The mandate exempts individual churches but applies to Catholic universities, Catholic-based charities and to groups affiliated with Methodists, Baptists and other denominations.

Roman Catholic leaders morally oppose artificial birth control and related services, and they called the rule an infringement on their constitutional rights.

“This is the government interfering in the workings of the church,” said Sister Mary Ann Walsh, spokeswoman for the U.S. Conference of Catholic Bishops, which has made fighting the contraception mandate a top-shelf priority.

Catholic Church actions in opposition to the federal edict included:

— New Orleans-area churches read a letter from Archbishop Gregory Aymond at weekend Masses, directing churchgoers at the diocese’s 108 parishes to denounce the rule and contact Congress to reverse the ruling. “This ruling is an example of government violating our rights,” the letter read.

— The Roman Catholic Diocese of Phoenix issued a similar letter to its 92 parishes, saying it plans to flout the law and urging churchgoers to write Congress.

— Church leaders in Maine read a letter from Bishop Richard Malone protesting the rule he called a violation of the church’s First Amendment right to freedom of religious practices and urging parishioners into action.

— In a letter to his diocese, Bishop David Zubik of Pittsburgh said the Obama administration’s message to U.S. Catholics is clear: “To hell with your religious beliefs; To hell with your religious liberty; To hell with your freedom of conscience.”

It was not known exactly how many churches addressed the issue.

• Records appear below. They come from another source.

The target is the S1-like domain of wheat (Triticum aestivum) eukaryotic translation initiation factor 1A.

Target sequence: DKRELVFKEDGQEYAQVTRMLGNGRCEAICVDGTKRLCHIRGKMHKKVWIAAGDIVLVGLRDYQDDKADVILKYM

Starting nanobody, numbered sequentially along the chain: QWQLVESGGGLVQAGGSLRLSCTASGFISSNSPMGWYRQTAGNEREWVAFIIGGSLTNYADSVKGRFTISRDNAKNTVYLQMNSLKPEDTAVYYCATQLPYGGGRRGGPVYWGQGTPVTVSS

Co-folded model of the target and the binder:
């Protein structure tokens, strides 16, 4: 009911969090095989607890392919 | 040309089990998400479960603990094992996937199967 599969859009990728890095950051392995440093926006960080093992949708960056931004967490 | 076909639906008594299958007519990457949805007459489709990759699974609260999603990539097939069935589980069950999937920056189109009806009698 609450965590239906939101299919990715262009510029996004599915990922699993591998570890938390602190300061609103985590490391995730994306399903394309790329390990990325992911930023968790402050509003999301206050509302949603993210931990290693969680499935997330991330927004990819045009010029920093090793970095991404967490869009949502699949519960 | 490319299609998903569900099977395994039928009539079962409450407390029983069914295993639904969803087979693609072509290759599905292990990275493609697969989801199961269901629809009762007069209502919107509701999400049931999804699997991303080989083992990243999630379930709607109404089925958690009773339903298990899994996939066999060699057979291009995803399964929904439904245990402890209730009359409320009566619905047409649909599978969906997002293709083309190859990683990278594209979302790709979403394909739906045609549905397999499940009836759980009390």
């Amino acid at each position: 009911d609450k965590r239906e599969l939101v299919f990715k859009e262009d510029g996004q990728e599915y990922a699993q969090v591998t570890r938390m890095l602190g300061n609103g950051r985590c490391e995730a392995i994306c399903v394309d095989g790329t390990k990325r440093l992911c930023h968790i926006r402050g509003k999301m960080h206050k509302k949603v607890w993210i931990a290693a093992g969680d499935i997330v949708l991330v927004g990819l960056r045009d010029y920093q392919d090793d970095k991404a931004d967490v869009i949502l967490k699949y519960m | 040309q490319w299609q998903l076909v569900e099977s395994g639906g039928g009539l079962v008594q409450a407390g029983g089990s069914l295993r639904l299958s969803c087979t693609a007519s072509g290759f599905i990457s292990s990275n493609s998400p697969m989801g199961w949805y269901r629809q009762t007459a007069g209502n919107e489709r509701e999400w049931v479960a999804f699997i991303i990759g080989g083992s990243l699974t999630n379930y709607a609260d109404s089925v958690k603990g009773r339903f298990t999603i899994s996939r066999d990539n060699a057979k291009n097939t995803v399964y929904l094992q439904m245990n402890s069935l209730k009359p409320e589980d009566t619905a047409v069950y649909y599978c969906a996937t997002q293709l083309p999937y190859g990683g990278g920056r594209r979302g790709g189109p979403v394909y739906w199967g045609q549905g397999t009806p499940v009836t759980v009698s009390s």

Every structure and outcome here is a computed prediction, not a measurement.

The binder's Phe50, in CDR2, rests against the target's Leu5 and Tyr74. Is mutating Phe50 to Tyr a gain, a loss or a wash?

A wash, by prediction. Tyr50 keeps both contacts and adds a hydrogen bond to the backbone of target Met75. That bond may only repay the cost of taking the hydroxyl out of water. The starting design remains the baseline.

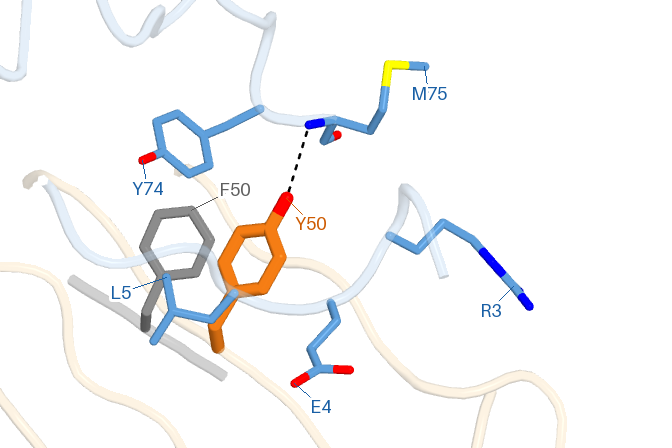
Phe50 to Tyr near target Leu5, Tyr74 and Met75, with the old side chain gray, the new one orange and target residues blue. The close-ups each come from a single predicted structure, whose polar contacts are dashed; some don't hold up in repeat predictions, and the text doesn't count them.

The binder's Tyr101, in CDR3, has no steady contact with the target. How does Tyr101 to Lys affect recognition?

About one-third of America’s 67 million Roman Catholics attend weekly Mass, according to William D’Antonio, a sociologist at the Catholic University of America. However, in recent polls, about 95 percent of Catholics have said they use contraceptives, and 89 percent say the decision to use them should be theirs, not the church’s, he said.

Judy Waxman of the National Women’s Law Center said easier access to contraceptives could prevent unwanted pregnancies and cut down on the number of abortions. “This is such a major step forward for women in this country,” she said.

Wesley and Lesley Sterling of McComb, Miss., heard about the rule for the first time while attending Saturday Mass at St. Louis Cathedral in New Orleans. Both side with the church on the debate.

“It’s wrong,” Wesley Sterling, 30, said of the rule. “It should not be forced upon what we believe in as Christians.”